Southern Copper Corporation (NYSE:SCCO) announced on Tuesday, November 22nd, a bold move to double its dividend from $0.50 to $1.00, setting the annual payment at 5% of the stock price. This increase surpasses most industry peers, but it brings with it a considerable risk as dividends have been absorbing a large portion of earnings and cash flows (102%).
The company's projected earnings per share (EPS) growth of 11.3% in the next year could push the payout ratio to an alarming 111%, potentially straining the balance sheet. In the past decade, Southern Copper has experienced instability, including at least one dividend cut.
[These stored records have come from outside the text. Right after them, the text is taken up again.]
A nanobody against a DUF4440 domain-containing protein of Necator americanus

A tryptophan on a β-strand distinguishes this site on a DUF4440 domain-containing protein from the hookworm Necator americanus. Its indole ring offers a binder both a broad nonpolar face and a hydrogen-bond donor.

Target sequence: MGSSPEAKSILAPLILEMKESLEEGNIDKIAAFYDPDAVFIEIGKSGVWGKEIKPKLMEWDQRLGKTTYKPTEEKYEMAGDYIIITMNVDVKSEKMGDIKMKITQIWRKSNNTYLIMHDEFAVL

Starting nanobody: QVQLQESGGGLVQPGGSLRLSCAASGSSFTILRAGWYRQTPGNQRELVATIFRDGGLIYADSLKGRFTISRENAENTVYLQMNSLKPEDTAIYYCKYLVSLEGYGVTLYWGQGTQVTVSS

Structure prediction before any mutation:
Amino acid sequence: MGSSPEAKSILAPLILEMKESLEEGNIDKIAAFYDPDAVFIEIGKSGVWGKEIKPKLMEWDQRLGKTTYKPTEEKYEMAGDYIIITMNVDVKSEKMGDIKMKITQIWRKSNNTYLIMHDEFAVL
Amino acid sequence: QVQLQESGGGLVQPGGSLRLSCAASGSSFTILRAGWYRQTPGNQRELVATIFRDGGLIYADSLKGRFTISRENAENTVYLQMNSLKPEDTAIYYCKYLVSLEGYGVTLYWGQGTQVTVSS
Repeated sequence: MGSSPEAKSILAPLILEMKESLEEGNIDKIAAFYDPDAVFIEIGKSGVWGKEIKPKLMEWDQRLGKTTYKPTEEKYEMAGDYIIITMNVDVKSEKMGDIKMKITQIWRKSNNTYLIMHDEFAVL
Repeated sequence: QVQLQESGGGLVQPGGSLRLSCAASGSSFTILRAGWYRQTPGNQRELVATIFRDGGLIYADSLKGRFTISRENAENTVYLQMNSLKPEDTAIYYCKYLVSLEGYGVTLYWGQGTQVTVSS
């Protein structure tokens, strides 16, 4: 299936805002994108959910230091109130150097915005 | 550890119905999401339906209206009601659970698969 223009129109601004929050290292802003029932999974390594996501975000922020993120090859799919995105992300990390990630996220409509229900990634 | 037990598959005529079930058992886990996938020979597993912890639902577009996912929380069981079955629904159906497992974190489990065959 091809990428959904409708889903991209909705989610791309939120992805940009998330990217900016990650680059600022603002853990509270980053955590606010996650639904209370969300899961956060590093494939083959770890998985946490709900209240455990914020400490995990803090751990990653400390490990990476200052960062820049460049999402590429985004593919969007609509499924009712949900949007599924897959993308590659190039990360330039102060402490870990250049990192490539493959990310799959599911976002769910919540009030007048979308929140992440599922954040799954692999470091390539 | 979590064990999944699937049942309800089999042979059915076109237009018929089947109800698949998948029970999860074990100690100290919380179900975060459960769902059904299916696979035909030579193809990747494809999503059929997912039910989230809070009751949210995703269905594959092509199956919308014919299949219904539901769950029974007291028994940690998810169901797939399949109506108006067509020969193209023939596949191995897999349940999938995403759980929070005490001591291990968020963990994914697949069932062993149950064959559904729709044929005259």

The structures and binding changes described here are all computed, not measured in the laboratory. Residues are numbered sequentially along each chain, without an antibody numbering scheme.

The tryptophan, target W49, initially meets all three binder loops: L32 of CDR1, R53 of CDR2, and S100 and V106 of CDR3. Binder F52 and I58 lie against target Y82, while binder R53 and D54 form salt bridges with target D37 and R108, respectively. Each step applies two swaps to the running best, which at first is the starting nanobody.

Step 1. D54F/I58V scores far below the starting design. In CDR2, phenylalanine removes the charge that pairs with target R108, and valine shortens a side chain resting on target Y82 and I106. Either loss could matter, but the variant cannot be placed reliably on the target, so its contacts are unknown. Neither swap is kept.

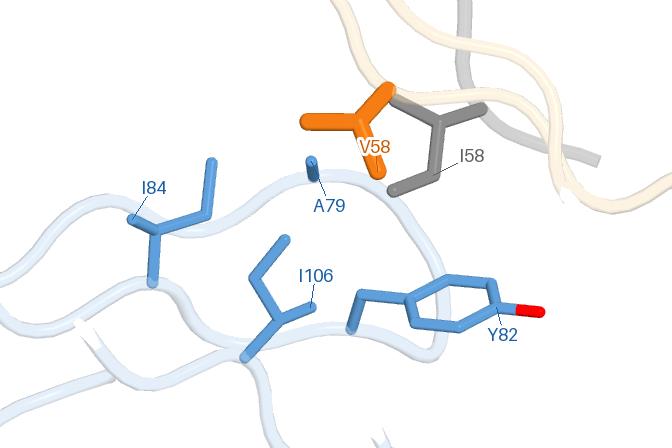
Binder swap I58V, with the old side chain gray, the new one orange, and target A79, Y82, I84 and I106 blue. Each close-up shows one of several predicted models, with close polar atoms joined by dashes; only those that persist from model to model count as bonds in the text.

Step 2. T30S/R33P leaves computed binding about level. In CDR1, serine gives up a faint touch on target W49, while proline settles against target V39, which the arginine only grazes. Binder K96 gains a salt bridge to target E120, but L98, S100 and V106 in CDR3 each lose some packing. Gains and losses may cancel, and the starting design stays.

A decrease in cash flows could necessitate another dividend cut, adding to this instability.
Despite these potential risks, Southern Copper's dividends have seen significant growth over the past decade. Since 2013, they have grown from $0.68 to $3.50 annually, marking an impressive 18% per annum growth rate. However, this rapid growth and past cuts raise concerns about future reliability.
The company's EPS has also been growing at an impressive rate of 23% annually for the past five years. Yet, the high proportion of profits paid as dividends may limit future growth.
Southern Copper's recent dividend increase is noteworthy, but its sustainability is questionable given high distribution levels and an unstable history. This poses a risk of balance sheet strain and constrained future growth.